An Adaptive Global-Local Generalized Finite Element Method for Transient Partial Differential Equations
Advisors: Prof. Armand Duarte and Prof. Albert Valocchi
Zoom link https://illinois.zoom.us/j/84288506945?pwd=dE9oZVFjV2xDbWdBOWxMbGwvS21Zdz09
Abstract
This dissertation presents a novel Generalized Finite Element Method with global-local enrichment (GFEMgl) to solve time-dependent parabolic and hyperbolic problems with spatial features smaller than the coarse element size. It allows global and local problems to independently choose their own time integrators. One benefit is that it is feasible to use an explicit time integration method for the global problem to solve advection-dominated problems, whereas the fine-scale reference FEM must choose an implicit one due to the fine mesh size. A potential future research direction is to address stiff problems that possess different time scales with different time integrators. Compared to currently available GFEMgl, the proposed method solves transient instead of steady-state PDEs, possibly with different time integrators among the global and local problems. The proposed approach can solve general transient problems, and it is tested for the solution of the heat, advection, and advection-diffusion equations whose accuracy, stability, scalability, and convergence are analyzed. Compared with direct analysis by fine-scale FEM, numerical results show that the proposed method has the following properties: 1) the accuracy closely matches direct analysis result with a fine mesh; 2) the critical time step size is loosened; 3) optimal convergence rate is achieved; 4) the fine-scale solution can also be retrieved. To improve computation efficiency, an ad-hoc adaptive approach where local problems can be turned on if their solutions are not helpful for the current global time step motivates the fully automated adaptive approach as follows.
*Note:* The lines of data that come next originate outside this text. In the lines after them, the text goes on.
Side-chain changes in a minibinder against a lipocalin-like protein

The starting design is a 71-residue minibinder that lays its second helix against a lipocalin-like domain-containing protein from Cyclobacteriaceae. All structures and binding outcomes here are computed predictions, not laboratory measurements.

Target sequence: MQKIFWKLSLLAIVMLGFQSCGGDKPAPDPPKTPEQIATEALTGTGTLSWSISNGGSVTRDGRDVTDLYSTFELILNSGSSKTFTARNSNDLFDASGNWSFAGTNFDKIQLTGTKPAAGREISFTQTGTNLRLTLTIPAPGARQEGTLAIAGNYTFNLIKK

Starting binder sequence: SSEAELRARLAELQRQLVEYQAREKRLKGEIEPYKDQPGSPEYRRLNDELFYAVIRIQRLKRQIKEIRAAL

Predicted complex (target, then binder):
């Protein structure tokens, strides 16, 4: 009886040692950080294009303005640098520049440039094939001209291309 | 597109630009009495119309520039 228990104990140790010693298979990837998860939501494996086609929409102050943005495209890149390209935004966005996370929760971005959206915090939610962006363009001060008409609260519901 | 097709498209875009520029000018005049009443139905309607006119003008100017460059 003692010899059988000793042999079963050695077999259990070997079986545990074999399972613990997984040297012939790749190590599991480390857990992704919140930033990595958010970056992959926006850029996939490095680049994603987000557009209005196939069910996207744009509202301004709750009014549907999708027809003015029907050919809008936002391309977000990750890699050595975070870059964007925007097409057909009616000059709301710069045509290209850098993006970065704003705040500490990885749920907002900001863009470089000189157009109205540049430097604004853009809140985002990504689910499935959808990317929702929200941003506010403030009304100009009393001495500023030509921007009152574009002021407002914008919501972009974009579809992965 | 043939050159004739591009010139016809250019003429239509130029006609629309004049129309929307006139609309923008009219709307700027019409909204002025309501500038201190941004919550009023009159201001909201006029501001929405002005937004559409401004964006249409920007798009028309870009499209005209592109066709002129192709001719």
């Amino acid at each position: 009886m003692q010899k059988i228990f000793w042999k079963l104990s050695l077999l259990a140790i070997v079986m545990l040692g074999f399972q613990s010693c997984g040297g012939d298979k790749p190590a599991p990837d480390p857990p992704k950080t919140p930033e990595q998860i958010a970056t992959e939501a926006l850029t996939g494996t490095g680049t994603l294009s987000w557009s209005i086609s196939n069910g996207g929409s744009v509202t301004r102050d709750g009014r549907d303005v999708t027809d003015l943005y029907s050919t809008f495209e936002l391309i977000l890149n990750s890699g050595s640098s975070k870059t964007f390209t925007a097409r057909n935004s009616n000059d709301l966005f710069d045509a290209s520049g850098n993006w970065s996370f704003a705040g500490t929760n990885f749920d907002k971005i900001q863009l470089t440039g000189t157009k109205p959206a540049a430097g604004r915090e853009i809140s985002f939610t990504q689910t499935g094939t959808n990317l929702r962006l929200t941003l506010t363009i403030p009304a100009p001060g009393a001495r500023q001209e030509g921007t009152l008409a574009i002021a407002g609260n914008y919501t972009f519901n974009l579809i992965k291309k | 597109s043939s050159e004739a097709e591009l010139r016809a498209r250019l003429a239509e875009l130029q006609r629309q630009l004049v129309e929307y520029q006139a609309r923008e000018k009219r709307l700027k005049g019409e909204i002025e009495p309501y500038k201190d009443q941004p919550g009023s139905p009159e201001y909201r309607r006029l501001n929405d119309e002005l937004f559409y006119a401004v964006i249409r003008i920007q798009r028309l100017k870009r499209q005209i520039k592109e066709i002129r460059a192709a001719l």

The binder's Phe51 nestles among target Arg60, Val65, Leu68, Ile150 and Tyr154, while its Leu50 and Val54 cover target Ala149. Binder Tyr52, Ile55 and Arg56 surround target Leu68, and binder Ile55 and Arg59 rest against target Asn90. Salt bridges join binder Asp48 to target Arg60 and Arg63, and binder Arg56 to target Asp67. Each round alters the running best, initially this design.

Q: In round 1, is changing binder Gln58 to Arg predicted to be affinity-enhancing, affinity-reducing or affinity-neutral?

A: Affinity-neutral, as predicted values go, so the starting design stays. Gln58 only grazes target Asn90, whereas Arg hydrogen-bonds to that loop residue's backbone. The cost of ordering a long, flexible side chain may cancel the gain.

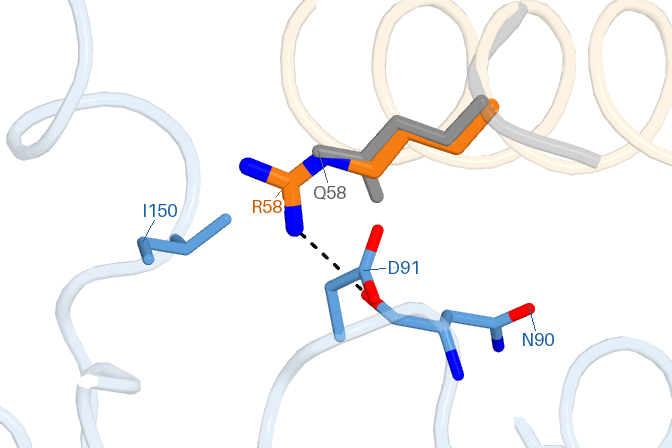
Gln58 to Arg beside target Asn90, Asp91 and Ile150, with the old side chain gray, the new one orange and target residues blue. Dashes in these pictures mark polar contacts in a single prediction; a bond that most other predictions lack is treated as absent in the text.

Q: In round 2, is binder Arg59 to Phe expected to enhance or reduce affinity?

A fully automated adaptive algorithm for the Generalized Finite Element Method with global-local enrichment
(GFEMgl) for transient multiscale PDEs is developed. At each time step, the adaptive algorithm detects a subset of global nodes with trivial enrichments, which are exactly or close to linearly dependent from the underlying coarse FEM basis, and then removes them from the global system. It is based on the calculation of the ratio between the largest and smallest singular values of small sub-matrices extracted from the global system of equations which introduces little overhead over the non-adaptive GFEMgl for transient PDEs. Compared to existing adaptive multiscale approaches, where either an a-posterior error estimate, a change in physical quantities, or a local problem residual is calculated, the proposed approach provides an innovative framework based on singular values, and it is more efficient since the calculation does not rely on local problem solutions.